Дядя Боря вообще вел себя как аэлитский Гусев на Марсе – с той разницей, что Гусева инопланетные сложности умиляли и развлекали, а дядю Борю скоро стали раздражать, да вдобавок его начала всерьез мучить ностальгия. Шестым чувством – начисто отсутствовавшим, скажем, у Пола и Стефани – он понимал, что здесь все-таки совершенно другой мир, даром что приемлемый воздух и неотличимо земные пейзажи; вероятно, он хоть сколько-то понимал язык техники, а техника эта своим языком говорила ему, что нечего сюда соваться со своим земным рылом. Пейзажи об этом умалчивали, а потому америкосы с приемным выводком прогуливались по окрестностям и неутомимо ботанизировали, в то время как дядя Боря все более угрюмо преобразовывал хитрые и явно злокозненные альфовские предметы в земные: распрямлял согнутое, заколачивал неподатливое, соединял несоединимое. Игорю было больно на это смотреть. В отличие от других дядя Боря к концу второй недели совершенно отчетливо понимал, что его заманили в принципиально иную вселенную, нарочно устроенную так, чтобы именно русскому человеку довелось острее всего ощутить в ней свою неполноценность. Собственно, и на Земле все складывалось так, что русский человек был самый бедный, но чтобы этот закон действовал и на Альфе! – здесь было уже свинство поистине космического масштаба. Поделиться этой тоской можно было только с Сереженькой, которого тоже обули мерзкие иноплеменники. Странным образом тоска от столкновения с чужим выражалась у дяди Бори в ненависти к своему – в точности как ужас от взрывов превращался у московской власти в страстное преследование подвернувшихся россиян, – и дядя Боря все чаще покрикивал на окружающих, а метаморфов пинать побаивался. Да и что толку было пинать метаморфов? Они были как кисель и ничего не чувствовали.
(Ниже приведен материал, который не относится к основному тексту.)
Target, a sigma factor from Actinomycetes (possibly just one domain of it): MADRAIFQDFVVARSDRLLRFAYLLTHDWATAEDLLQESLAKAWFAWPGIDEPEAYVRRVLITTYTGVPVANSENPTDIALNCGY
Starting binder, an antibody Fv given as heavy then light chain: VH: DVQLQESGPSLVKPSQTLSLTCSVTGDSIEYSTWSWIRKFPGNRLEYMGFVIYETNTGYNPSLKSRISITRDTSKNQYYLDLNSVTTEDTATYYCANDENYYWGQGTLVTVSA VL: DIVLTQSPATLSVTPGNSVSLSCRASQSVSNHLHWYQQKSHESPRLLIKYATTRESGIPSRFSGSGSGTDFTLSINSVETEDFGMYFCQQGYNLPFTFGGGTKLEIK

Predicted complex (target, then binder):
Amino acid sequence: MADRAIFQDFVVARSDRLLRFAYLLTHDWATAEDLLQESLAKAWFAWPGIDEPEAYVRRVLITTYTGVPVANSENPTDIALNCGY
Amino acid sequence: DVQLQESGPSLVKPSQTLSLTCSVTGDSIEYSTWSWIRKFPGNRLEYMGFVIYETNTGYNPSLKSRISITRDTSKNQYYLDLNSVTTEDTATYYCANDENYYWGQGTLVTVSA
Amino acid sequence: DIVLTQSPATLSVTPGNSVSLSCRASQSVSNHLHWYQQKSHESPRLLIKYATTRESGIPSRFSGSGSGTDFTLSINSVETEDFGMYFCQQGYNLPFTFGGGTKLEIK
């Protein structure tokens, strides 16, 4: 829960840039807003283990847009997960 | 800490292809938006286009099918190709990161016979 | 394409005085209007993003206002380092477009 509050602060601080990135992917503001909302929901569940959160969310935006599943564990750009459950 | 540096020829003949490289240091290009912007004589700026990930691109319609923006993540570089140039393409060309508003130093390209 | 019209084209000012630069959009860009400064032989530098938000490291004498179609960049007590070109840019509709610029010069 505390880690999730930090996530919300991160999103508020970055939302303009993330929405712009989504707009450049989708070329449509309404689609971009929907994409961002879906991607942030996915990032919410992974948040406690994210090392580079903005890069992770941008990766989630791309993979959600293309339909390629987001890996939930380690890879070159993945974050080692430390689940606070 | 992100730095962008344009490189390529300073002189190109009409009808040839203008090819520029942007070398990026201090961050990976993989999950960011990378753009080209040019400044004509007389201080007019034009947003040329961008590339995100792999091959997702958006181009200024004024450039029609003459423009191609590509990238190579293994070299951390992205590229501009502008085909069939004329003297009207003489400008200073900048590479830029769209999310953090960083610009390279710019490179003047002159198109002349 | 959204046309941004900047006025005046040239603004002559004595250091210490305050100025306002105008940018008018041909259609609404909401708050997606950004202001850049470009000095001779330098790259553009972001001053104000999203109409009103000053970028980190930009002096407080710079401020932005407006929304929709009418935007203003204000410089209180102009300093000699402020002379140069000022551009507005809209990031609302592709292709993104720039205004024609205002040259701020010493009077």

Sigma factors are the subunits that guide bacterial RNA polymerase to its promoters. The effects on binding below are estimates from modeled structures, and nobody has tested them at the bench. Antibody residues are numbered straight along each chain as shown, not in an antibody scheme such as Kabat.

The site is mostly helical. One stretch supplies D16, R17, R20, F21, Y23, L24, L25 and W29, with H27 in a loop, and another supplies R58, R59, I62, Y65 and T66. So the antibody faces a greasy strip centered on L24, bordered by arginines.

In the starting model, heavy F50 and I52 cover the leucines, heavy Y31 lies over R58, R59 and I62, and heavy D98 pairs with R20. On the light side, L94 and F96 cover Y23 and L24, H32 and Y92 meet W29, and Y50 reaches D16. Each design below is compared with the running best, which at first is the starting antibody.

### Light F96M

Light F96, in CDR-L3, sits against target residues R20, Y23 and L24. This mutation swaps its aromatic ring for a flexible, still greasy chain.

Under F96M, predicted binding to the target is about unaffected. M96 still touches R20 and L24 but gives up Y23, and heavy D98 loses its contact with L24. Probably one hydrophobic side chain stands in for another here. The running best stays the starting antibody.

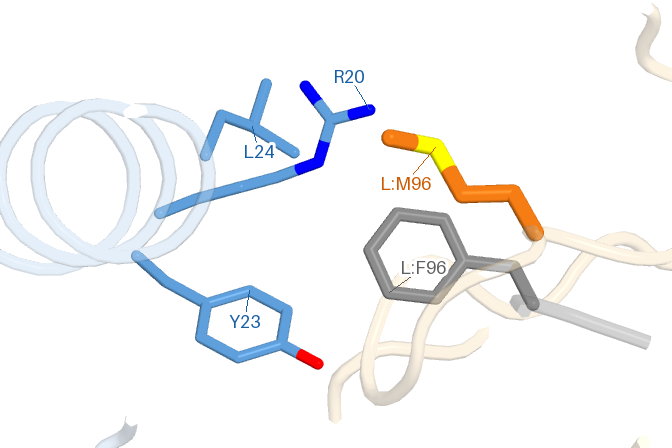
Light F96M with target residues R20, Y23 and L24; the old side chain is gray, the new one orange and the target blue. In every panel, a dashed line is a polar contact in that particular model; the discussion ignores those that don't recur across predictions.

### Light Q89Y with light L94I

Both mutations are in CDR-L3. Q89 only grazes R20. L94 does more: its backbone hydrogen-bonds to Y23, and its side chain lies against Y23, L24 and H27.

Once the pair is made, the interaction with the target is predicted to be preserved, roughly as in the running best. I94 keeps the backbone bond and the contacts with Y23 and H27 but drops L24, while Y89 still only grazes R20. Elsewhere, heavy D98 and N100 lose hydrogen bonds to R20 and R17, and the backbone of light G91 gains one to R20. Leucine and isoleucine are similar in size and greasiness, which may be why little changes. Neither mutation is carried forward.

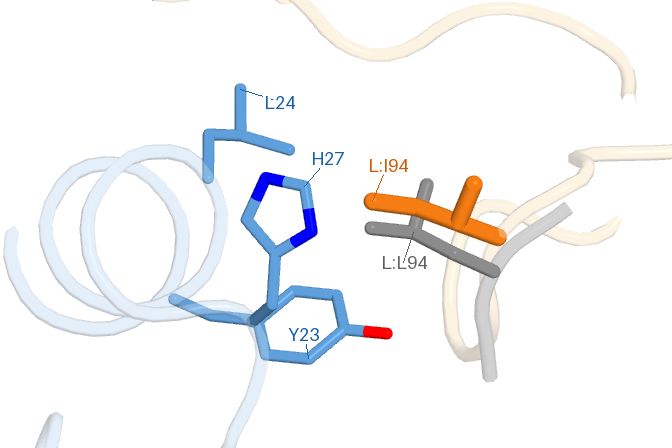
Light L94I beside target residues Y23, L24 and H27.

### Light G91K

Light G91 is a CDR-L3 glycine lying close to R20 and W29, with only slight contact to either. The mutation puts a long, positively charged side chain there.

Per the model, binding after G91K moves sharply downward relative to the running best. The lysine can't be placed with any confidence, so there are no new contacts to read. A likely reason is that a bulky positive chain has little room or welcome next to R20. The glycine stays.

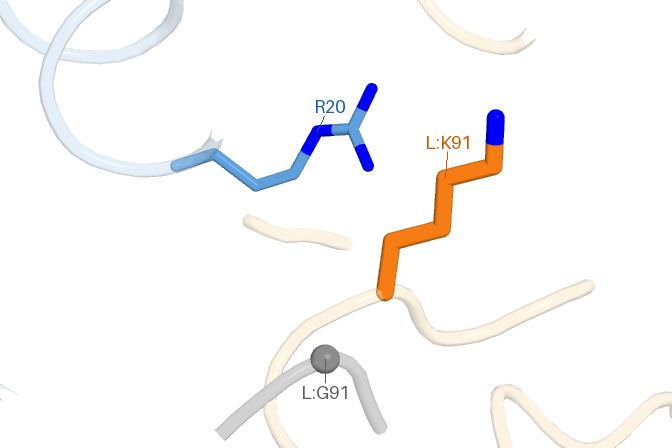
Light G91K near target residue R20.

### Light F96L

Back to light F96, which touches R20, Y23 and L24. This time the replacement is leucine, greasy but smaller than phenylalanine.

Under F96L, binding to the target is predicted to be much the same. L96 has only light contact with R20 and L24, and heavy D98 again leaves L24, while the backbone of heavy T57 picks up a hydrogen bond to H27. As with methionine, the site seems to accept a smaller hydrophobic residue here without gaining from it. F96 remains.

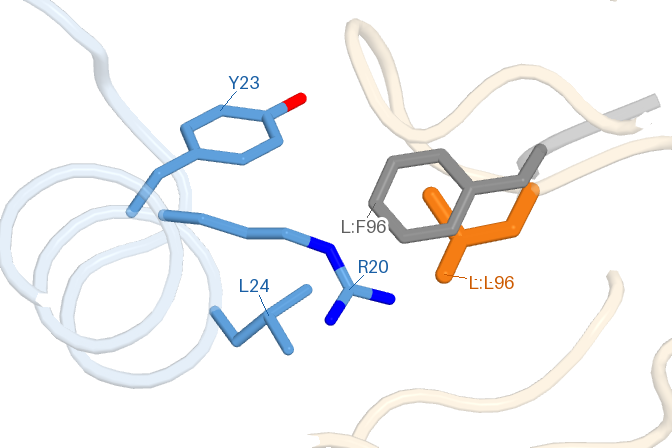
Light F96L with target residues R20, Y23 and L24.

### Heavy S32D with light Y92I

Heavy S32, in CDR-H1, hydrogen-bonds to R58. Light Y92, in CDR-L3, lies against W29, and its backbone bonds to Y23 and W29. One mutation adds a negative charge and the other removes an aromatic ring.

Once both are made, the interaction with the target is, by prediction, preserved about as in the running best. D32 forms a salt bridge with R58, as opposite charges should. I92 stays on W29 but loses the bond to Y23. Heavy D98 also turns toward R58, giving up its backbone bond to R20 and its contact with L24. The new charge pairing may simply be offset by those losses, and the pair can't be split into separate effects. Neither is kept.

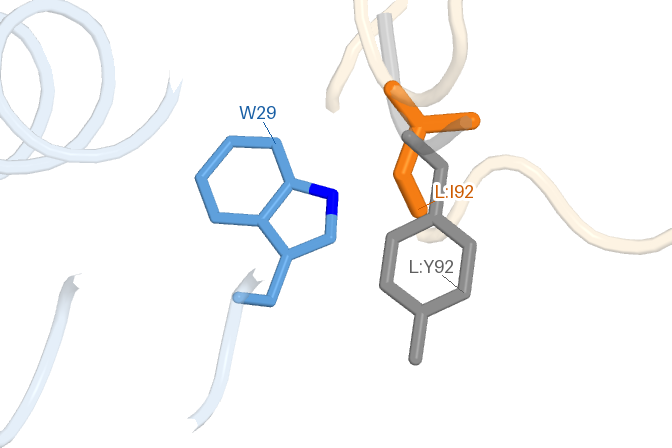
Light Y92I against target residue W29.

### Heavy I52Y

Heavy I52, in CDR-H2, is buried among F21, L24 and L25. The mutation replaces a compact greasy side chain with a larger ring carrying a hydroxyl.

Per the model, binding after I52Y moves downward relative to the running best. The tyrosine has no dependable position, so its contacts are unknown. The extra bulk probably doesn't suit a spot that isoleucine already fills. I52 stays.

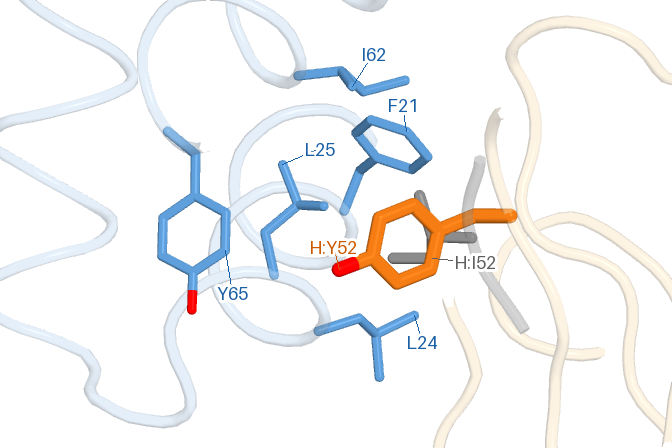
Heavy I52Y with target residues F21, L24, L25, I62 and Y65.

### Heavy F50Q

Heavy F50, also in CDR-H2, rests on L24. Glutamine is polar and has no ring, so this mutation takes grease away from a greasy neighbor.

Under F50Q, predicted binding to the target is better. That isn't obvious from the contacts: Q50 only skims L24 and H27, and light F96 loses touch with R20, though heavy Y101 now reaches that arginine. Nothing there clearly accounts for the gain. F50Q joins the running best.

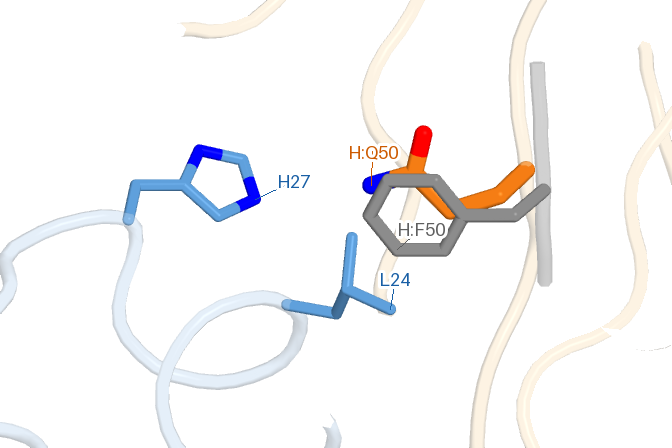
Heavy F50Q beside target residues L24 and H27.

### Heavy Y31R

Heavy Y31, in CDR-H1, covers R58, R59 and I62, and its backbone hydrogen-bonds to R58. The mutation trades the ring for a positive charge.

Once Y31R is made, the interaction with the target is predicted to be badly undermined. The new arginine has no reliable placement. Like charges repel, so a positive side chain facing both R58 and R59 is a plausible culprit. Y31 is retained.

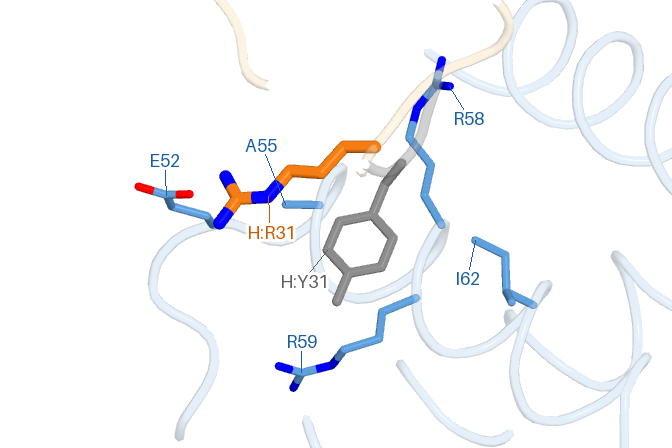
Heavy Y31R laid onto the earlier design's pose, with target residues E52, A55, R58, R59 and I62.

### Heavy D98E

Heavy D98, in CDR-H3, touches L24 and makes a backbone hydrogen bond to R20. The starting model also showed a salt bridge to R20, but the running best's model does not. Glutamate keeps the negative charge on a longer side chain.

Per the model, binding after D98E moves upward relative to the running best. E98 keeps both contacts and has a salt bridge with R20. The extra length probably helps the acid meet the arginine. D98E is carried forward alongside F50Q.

Иногда, впрочем, на дядю Борю нападал оптимизм. Обычно это случалось, когда какая-нибудь особенно упрямая вещь начинала-таки служить его целям, то есть обнаруживала чисто земное предназначение. Например, Стефани он подарил вполне приличное ружье, хотя и бьющее на малые расстояния. Оно годилось пугать метаморфов, если обнаглеют и полезут ласкаться, или сшибать с веток вкусные лиловые плоды, похожие на наши яблоки, но со вкусом клубники. Игорь шутки ради сказал, что от них можно забеременеть. Правда, сбивать их было бессмысленно – если пулька попадала в них, они разлетались, а когда падали на землю, расшлепывались в кляксы. Фрукт был нежный. Подуша для эксперимента накормила им зверьков, но никто из них не забеременел. Тогда она сама съела фрукт и полюбила его на всю жизнь. Если его как следует попросить, он падал сам – прямо в руки, не разбиваясь; этому Подушу научил Лынгун, но по-земному он так и не заговорил. Она его понимала без слов, а дядя Боря не понимал и поэтому придумал свой прибор. Впрочем, прибор годился на многое, и если его усовершенствовать – в перспективе могло получиться вполне приличное оружие. Обороняться, мало ли.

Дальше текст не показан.